With no respite for charges in sight, the industry is searching for authorities intervention to rein within the spiralling fees by implementing measures such as transient suspension of cotton futures trades on exchanges.
“At this charge, Indian cotton is now costliest inside the international. This causes value burden for millers and the ginners too. We consider limiting cotton futures at the least for a month’s time, will ease out the charge rise. And once the costs stabilise and start sinking, we are able to see extra arrivals inside the markets,” said J Thulasidharan, President, Indian Cotton Federation (ICF). According to the exchange sources, for the primary 3 months of the cotton marketing yr 2021-22, about forty according to cent of the projected 360.13 lakh bales of crop has arrived in the market. The last stock is said to be with the farmers who are looking forward to raw cotton (Kapas) expenses to in addition cross up from its contemporary levels of ₹10,010 a quintal in Rajkot markets in advance this week.

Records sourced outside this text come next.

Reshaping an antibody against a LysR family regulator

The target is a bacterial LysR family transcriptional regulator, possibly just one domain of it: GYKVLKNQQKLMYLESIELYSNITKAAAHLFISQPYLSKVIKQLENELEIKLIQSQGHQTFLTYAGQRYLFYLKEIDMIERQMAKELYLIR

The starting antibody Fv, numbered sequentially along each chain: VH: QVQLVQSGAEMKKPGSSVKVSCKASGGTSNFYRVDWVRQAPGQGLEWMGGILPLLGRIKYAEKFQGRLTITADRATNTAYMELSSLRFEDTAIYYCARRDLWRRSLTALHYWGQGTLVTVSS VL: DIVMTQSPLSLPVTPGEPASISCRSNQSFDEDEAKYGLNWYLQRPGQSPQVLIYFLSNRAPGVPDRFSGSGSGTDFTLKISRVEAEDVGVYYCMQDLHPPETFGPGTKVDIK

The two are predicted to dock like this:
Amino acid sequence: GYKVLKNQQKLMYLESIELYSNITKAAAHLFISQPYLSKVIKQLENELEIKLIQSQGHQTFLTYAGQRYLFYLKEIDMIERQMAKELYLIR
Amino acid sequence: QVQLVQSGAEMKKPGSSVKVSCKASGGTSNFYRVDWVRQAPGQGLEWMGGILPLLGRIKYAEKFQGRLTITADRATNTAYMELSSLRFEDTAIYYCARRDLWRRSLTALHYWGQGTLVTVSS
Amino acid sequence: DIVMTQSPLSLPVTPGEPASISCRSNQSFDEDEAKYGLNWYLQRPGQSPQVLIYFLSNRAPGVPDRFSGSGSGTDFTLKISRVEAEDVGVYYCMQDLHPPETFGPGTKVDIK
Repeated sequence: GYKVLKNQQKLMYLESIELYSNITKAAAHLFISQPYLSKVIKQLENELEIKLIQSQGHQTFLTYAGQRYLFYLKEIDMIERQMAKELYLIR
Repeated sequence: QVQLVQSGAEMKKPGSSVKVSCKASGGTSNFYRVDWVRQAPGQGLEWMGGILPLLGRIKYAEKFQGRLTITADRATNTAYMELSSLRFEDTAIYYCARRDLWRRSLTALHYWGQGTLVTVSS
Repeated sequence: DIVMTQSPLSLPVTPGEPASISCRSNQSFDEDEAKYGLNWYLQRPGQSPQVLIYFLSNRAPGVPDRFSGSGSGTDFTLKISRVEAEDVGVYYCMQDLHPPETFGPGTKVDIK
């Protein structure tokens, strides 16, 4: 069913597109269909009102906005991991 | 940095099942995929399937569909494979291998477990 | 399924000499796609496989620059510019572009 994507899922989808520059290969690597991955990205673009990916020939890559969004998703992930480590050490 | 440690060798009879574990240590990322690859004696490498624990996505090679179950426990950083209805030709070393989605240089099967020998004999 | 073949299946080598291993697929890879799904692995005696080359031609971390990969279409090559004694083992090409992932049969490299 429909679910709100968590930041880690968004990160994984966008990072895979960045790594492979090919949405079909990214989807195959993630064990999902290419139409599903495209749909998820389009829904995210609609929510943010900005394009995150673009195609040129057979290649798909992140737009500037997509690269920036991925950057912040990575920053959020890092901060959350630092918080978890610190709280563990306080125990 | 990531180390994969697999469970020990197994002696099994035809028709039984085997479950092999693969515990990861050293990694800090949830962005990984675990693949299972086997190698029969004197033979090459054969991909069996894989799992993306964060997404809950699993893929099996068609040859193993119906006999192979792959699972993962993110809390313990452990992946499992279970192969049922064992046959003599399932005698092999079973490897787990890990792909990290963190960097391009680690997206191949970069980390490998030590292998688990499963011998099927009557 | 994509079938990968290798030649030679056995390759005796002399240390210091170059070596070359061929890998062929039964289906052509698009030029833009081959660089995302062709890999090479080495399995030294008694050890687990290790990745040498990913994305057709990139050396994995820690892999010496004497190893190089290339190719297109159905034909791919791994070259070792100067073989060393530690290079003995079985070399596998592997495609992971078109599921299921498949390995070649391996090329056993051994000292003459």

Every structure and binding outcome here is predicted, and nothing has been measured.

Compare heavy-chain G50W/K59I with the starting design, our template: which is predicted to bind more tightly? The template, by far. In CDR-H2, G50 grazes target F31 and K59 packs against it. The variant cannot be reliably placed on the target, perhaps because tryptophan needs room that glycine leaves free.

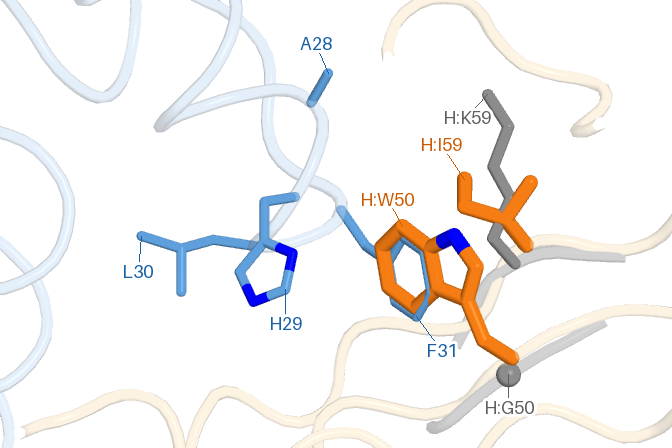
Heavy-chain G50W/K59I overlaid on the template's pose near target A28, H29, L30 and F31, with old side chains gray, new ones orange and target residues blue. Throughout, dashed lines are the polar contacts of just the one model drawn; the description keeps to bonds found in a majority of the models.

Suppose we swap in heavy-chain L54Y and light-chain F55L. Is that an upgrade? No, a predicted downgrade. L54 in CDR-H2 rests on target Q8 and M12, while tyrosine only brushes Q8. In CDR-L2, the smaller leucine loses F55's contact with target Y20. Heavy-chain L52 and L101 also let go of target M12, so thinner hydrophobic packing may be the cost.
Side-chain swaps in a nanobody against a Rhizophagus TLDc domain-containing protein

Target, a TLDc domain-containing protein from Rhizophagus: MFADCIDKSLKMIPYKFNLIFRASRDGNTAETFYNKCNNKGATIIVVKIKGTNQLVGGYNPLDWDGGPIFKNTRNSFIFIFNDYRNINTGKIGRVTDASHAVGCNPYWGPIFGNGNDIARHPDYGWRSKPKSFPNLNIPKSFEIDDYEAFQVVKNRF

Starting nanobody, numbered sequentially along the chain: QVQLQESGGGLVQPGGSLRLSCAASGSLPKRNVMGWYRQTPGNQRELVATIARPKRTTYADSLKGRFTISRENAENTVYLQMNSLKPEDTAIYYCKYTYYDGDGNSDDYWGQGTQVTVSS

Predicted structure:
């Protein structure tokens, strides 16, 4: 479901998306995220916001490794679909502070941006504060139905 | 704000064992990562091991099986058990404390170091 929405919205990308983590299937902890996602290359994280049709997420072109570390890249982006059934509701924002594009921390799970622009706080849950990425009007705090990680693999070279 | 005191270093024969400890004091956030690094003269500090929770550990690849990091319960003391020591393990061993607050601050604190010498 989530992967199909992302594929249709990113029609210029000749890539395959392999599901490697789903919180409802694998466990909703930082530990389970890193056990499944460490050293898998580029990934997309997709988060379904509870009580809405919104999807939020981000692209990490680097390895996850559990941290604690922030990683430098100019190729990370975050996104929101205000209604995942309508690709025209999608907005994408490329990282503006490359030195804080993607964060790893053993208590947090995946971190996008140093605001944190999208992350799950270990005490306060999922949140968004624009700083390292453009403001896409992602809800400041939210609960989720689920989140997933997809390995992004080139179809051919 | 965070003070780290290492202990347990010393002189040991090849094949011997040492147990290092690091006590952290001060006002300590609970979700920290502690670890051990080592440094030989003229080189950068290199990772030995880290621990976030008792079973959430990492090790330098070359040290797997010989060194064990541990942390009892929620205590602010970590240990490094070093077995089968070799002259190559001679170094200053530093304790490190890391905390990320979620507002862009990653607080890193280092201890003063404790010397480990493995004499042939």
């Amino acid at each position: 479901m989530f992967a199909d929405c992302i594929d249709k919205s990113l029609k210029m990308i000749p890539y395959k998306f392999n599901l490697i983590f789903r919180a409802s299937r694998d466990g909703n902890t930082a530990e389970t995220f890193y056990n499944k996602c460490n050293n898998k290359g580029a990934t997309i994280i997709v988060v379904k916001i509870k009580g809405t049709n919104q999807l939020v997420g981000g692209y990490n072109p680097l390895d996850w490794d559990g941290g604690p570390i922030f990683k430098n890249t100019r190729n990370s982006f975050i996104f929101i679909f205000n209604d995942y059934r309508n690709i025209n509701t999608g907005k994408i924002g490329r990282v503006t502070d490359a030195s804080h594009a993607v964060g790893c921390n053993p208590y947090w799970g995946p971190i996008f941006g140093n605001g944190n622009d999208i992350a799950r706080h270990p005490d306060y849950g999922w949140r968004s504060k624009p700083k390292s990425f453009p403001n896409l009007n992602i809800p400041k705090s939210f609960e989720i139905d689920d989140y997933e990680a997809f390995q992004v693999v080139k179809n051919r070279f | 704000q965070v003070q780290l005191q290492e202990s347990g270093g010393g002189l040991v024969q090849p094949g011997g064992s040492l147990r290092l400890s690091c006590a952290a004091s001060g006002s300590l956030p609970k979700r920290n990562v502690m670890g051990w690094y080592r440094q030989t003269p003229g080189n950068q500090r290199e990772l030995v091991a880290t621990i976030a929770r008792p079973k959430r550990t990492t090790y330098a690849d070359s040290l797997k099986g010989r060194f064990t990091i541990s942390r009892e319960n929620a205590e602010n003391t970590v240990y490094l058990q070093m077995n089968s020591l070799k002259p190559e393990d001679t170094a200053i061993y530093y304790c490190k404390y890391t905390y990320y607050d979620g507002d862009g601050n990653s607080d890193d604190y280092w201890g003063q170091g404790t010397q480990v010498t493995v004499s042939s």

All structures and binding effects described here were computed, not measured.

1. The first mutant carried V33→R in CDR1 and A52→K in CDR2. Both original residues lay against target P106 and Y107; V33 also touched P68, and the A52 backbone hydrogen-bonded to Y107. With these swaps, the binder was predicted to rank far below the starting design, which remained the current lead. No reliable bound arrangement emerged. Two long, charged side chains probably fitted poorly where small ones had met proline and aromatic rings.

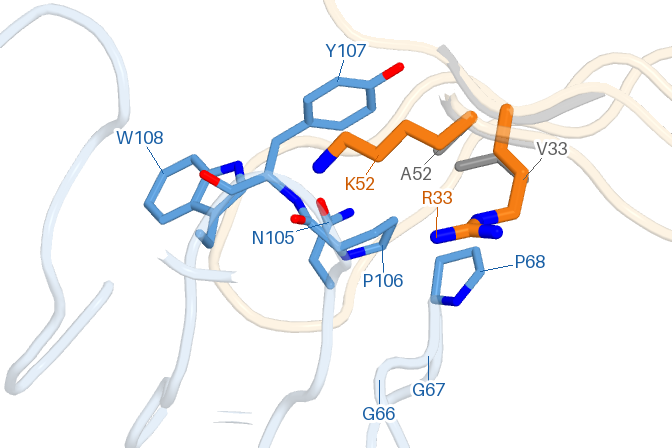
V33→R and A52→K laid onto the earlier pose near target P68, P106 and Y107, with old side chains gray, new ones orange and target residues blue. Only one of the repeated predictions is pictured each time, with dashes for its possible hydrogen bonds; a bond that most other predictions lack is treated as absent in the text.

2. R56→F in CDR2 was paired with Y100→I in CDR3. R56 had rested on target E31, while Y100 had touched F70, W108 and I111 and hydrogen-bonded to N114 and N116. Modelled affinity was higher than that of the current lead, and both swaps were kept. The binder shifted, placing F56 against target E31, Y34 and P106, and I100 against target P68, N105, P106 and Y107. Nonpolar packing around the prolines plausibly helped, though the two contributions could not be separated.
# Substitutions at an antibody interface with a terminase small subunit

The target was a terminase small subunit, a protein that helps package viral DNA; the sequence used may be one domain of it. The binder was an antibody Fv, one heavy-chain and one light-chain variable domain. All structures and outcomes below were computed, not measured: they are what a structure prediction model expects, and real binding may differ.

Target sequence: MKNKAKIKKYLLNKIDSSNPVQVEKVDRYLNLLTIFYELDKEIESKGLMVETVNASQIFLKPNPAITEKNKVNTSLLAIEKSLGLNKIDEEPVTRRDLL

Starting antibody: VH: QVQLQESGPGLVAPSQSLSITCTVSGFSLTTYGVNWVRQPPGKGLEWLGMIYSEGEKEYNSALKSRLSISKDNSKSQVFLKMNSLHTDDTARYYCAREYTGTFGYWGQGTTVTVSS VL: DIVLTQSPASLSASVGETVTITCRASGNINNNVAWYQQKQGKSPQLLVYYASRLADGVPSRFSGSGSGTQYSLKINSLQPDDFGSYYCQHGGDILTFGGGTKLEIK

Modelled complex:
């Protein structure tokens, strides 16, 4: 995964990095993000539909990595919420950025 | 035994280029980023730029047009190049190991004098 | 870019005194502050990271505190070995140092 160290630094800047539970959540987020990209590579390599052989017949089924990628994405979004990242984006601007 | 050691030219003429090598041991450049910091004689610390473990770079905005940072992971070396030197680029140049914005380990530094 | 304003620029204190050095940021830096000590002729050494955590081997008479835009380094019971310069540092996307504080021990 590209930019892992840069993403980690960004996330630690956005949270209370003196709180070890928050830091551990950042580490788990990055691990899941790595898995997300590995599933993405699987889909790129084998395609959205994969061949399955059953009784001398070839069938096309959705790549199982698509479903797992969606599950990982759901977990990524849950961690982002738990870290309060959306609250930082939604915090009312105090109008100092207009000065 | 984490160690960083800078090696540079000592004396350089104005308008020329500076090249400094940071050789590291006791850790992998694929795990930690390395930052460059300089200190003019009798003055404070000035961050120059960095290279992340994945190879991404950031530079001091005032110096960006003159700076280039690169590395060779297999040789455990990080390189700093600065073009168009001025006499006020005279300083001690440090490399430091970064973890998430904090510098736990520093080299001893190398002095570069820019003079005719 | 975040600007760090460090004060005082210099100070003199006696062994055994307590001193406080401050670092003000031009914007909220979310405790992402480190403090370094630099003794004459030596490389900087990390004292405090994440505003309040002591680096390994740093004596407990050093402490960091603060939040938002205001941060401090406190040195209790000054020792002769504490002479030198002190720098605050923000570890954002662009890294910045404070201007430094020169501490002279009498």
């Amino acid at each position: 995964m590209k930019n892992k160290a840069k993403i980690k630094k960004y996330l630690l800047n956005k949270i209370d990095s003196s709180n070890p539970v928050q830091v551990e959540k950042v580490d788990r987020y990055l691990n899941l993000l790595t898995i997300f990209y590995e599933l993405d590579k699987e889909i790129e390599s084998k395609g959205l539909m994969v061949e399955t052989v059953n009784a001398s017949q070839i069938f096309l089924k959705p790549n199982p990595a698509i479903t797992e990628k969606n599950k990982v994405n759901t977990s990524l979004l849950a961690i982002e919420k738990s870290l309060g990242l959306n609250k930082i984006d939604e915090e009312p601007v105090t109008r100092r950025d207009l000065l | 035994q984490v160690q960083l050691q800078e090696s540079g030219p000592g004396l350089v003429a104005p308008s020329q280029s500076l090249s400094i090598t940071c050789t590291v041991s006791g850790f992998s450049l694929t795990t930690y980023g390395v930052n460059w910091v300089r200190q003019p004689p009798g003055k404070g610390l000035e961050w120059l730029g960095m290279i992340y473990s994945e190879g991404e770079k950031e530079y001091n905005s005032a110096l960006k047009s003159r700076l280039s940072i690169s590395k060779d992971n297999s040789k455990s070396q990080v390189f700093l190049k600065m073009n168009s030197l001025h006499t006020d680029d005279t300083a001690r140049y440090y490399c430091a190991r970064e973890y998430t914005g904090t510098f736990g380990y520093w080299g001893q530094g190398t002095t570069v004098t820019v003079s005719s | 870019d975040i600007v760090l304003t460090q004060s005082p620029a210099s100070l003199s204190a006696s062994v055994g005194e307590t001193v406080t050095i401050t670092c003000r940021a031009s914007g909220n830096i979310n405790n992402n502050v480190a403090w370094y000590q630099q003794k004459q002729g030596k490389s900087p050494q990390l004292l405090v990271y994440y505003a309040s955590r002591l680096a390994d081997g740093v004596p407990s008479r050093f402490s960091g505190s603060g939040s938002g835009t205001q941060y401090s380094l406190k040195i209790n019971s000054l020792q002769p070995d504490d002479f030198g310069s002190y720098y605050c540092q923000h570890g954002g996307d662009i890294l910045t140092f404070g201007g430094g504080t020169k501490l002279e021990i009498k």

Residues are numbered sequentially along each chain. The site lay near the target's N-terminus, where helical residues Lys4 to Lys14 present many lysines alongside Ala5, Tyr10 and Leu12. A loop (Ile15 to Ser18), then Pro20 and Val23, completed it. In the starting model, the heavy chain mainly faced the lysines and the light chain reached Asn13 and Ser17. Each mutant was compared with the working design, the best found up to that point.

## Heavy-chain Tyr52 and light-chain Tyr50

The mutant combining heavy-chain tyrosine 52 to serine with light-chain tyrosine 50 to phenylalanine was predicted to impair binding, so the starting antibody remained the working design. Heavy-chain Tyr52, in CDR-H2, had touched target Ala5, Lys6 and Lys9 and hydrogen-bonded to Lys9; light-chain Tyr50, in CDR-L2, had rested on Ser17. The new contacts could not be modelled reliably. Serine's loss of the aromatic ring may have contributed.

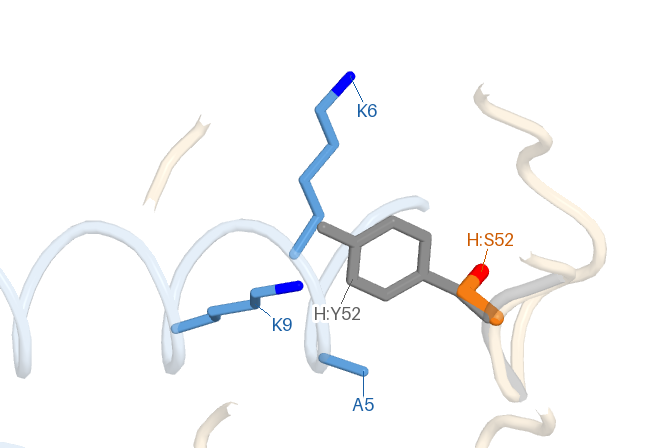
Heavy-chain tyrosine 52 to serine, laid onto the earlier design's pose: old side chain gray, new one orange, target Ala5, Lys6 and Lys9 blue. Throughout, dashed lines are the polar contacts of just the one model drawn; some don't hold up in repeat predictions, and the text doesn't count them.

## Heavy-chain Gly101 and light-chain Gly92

Leading textile player, TT Limited’s Chairman, Rikhab C Jain on Wednesday wrote a letter to the Prime Minister Narendra Modi seeking his intervention to initiate measures to reduce the charge upward thrust. In his letter, Jain has mentioned that the cotton prices have been sky-rocketing regardless of “unparalleled great damage-free crop”.
He alleged that the rate hike is in most cases because of the speculative trades by means of multi-country wide agencies, retaining the shares, and Indian speculators indulging into cash-making at the fee of textile industry. “Government needs to take instantaneous motion. O therwise, powerloom area, hosiery sector and clothing industry is about to come to a grinding halt,” he said asking for the Prime Minister for immediate movement to forestall hedging and buying and selling of kapas by way of speculators on commodity exchanges which includes Multi Commodity Exchange and New York Cotton Exchange (NYCE).
Notably, this call for for regulations on cotton futures trading comes after Tirupur Exporters’ Association raised their call for earlier this week for removal of eleven in line with cent import obligation on cotton.